MUSEVENI WAS A heavy-handed manager, technocratic, pragmatic, accustomed to having things very nearly his way. He was a man of enormous energy, not only as a politician but also as a cattle breeder, and he possessed a frontiersman’s inventiveness. On the morning that I visited him, the state-owned New Vision newspaper announced: “Yoweri Museveni has disclosed that a local grass species he recently introduced to Egyptian researchers has been processed into a highly effective toothpaste which has been called Nile Toothpaste.”

The item about the toothpaste unfolded as a classic Musevenian parable of African self-reliance. As a child in the bush, Museveni had learned to chew a grass called muteete and found that it left his teeth perfectly clean and smooth.

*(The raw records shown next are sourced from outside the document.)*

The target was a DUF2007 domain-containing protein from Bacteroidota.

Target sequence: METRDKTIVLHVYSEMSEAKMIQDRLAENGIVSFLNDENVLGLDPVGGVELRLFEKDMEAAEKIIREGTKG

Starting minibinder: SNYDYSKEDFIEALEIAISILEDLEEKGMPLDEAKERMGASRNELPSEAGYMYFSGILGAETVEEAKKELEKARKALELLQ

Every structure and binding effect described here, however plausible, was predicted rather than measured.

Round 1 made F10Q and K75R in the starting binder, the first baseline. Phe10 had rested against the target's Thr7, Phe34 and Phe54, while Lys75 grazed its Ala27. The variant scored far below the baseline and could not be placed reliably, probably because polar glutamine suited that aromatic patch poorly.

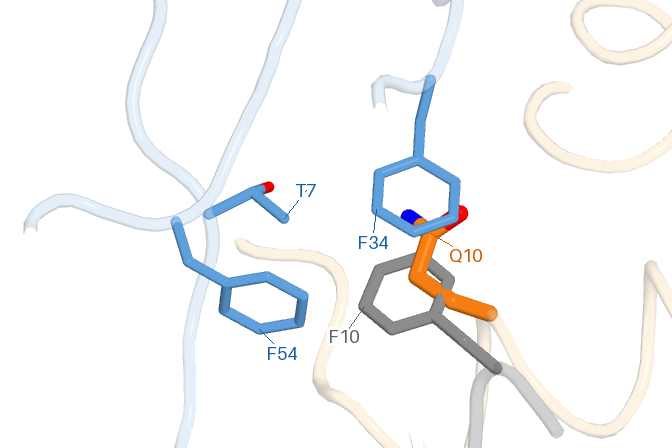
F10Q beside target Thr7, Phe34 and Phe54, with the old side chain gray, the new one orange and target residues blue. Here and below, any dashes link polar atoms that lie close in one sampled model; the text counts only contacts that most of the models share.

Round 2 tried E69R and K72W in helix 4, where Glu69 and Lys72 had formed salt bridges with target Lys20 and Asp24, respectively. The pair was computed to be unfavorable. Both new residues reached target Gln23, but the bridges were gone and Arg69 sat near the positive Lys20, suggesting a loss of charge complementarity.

Then, at a British colonial secondary school, he was introduced to Colgate, to cure him of his bumpkin ways. “But,” he said, “when you use this Colgate and you pass the tongue over your teeth you feel these ‘roadblocks.’” The white man’s toothpaste was inferior. As President, he remembered the muteete, and modern science confirmed his memory. The grass, he said, possessed “the best toothpaste agents ever found.” Nile Toothpaste would soon be on the market, and Uganda would collect royalties. Museveni urged his compatriots to pursue similarly market-oriented research. He thought banana juice might make a hit in the soft-drink industry. He noted that Ugandan flower exports to Europe were soaring, and exporters elsewhere were running scared. The message was clear: seek the value in a devalued Africa; we are on a roll.

Uganda’s capital, Kampala, was just an hour’s flight north of Kigali, near the shore of Lake Victoria, yet it seemed another world entirely: a boom town with an air of promise. Of course, it was easy to find people who complained about the government, but the problem that animated them most—whether the regime was moving toward becoming a liberal democracy too slowly, too quickly, or not at all—was the sort of problem that Rwandans, whose chief preoccupation was their physical security, could only yearn to discuss without fear.